● **Information shown**
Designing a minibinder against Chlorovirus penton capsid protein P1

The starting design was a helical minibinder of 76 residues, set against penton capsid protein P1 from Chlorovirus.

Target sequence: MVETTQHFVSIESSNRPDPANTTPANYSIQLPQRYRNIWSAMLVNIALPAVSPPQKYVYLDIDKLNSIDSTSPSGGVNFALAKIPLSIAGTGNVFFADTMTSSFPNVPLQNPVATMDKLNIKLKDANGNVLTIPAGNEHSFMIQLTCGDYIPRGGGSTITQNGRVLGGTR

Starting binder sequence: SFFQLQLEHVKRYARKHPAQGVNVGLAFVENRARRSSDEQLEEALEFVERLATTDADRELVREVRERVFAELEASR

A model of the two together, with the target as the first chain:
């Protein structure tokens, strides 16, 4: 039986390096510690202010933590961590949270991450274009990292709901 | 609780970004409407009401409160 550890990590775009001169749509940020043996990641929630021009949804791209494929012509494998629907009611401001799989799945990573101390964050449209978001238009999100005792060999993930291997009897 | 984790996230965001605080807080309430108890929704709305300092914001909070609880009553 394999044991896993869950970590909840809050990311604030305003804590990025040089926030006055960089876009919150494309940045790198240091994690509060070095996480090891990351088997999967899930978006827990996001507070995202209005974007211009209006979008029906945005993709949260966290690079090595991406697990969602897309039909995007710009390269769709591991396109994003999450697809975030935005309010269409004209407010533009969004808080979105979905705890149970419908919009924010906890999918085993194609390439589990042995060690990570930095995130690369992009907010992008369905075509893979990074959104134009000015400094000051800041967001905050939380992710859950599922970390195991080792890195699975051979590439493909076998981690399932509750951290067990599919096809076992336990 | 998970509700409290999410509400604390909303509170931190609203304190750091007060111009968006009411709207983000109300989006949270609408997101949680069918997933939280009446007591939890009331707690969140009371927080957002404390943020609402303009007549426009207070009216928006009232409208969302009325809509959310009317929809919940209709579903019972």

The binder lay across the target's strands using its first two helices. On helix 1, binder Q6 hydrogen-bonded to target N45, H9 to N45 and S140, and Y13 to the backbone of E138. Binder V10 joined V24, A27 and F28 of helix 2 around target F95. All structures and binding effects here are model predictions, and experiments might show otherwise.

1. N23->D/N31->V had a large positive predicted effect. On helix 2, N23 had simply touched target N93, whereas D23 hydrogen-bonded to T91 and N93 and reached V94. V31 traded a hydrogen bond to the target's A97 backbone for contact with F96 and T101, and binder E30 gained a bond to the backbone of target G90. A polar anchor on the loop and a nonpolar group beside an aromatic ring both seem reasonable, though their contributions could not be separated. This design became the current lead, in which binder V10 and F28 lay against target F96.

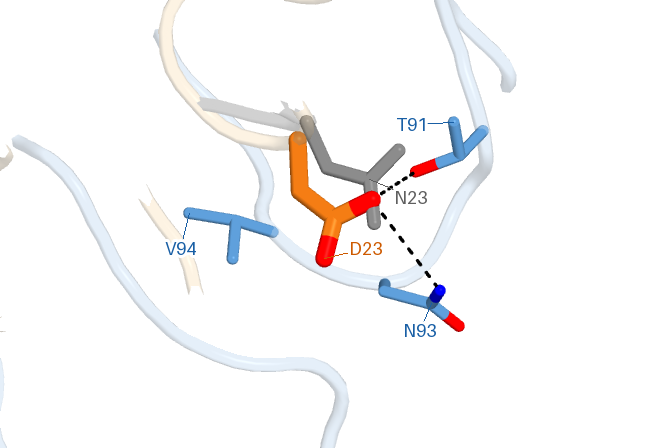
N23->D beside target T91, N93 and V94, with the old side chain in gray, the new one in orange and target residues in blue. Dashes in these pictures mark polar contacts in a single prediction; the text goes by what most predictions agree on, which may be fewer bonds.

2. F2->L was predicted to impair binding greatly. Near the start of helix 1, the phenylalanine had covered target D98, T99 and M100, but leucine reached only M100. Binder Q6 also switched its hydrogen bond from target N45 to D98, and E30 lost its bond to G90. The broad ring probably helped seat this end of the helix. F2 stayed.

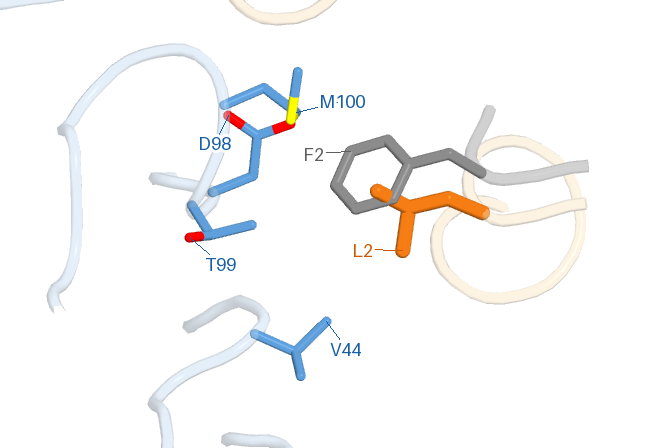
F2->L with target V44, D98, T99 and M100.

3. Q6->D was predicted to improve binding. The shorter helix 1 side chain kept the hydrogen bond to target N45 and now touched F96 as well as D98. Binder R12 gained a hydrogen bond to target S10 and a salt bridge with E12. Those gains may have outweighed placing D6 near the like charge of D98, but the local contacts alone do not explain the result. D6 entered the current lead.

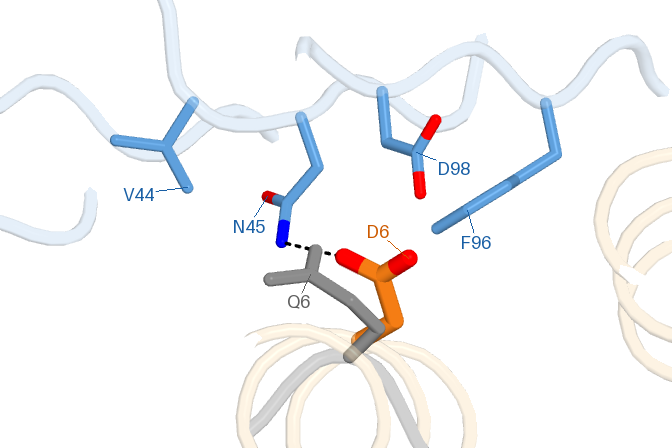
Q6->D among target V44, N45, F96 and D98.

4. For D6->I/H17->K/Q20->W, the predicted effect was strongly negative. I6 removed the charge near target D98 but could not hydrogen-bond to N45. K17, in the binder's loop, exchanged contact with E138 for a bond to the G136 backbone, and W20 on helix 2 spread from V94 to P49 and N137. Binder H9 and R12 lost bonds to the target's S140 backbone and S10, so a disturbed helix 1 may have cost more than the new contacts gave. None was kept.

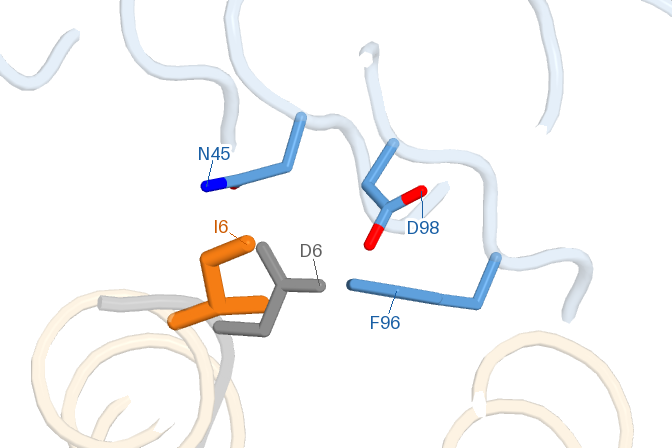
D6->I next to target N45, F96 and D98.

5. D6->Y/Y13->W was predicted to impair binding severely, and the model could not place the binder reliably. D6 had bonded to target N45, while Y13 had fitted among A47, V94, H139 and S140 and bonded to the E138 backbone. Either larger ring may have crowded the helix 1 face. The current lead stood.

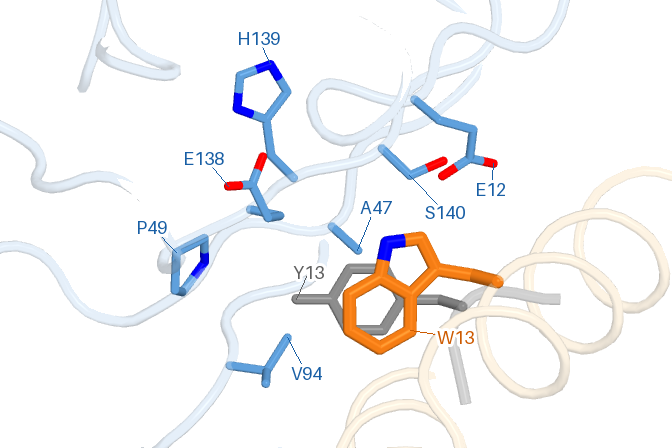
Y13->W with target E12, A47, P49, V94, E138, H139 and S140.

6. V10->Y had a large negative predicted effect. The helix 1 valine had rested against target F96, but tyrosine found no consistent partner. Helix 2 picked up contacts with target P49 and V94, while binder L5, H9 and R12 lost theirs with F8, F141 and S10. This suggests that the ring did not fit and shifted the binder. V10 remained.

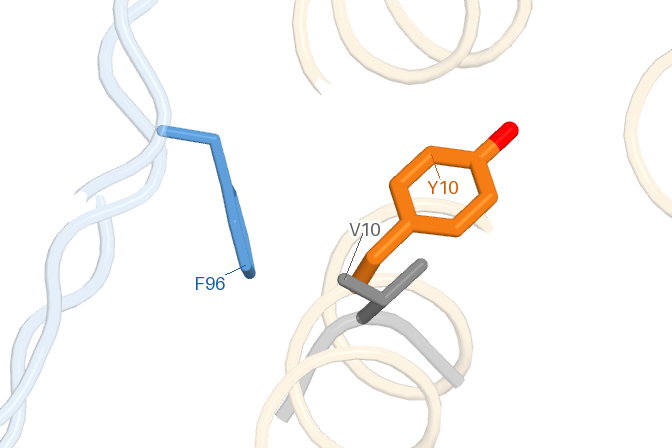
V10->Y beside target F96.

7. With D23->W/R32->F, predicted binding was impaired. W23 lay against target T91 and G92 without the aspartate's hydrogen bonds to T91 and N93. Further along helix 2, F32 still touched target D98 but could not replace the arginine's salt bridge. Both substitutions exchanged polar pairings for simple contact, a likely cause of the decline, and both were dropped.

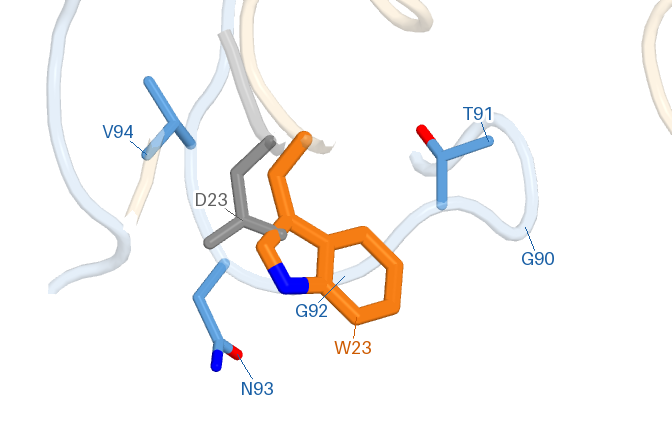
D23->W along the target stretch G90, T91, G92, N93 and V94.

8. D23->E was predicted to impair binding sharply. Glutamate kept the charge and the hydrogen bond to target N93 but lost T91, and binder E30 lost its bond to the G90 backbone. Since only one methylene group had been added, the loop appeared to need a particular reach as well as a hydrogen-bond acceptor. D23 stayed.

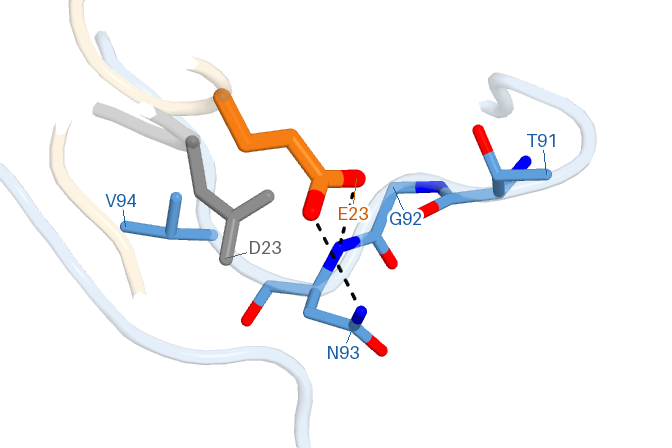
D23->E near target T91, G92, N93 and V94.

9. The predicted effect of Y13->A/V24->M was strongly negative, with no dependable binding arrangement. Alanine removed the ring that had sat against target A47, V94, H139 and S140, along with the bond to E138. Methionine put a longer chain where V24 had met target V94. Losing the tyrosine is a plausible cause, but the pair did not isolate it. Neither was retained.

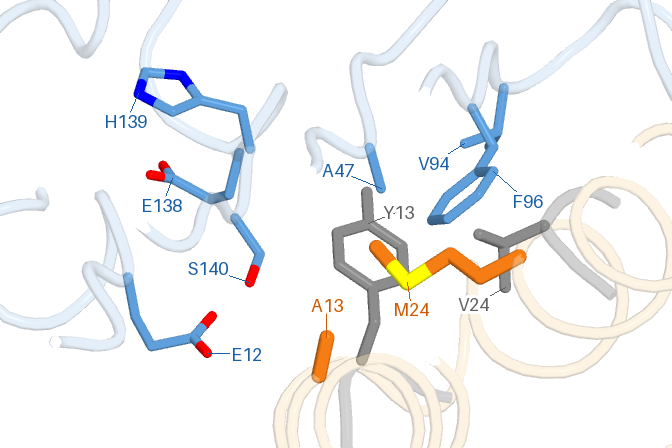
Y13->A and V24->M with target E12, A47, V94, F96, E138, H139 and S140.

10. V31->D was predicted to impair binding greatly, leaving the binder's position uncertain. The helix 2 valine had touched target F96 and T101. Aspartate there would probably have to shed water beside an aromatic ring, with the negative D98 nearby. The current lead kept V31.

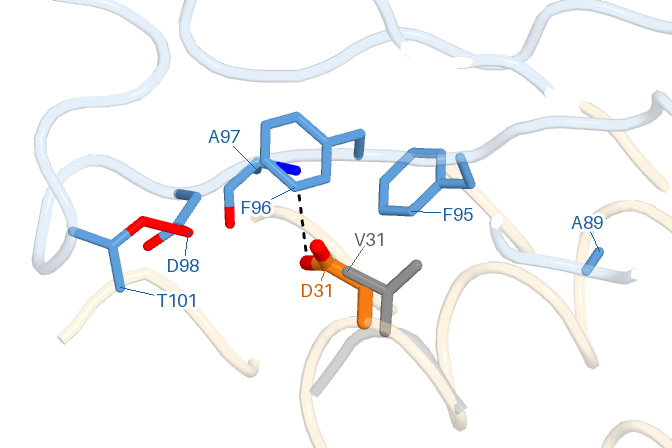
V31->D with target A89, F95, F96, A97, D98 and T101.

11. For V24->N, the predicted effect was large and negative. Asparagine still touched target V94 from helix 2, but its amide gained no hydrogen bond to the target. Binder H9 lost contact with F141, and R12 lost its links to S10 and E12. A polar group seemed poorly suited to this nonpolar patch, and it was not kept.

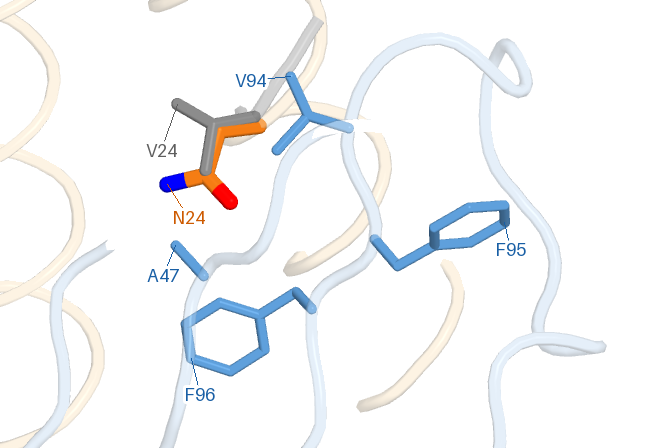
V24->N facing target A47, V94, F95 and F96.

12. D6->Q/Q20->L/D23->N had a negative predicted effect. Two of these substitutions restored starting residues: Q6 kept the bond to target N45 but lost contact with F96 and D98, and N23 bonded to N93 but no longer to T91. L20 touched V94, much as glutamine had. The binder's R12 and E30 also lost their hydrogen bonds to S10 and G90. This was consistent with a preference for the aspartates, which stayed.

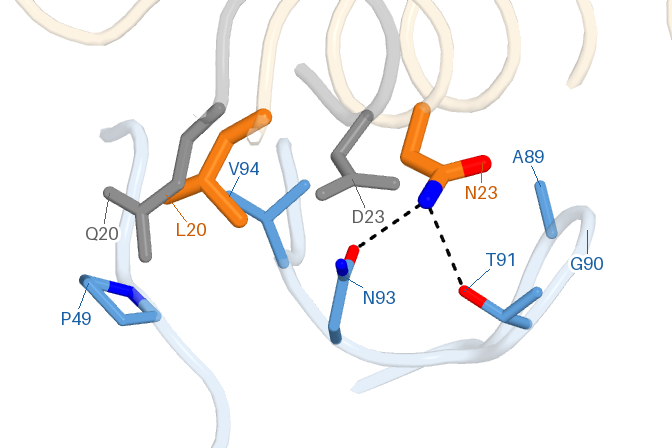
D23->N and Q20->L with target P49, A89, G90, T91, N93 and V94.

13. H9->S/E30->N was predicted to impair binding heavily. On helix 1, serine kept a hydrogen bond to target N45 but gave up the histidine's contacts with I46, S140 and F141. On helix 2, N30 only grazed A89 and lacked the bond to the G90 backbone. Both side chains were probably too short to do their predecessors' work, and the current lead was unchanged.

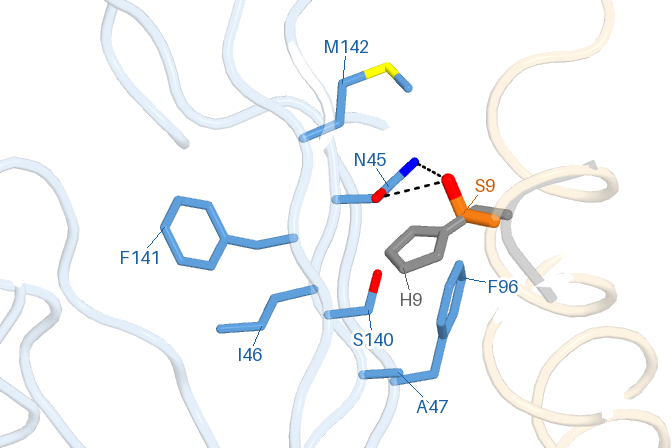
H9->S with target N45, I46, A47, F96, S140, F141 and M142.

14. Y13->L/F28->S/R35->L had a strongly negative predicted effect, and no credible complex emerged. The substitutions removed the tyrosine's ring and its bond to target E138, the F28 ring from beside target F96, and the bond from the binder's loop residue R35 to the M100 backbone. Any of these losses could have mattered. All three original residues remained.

● **Exercise goal**
All lines of the data above that include the word "capsid" must be shown.

● **Output for this task**
Designing a minibinder against Chlorovirus penton capsid protein P1
The starting design was a helical minibinder of 76 residues, set against penton capsid protein P1 from Chlorovirus.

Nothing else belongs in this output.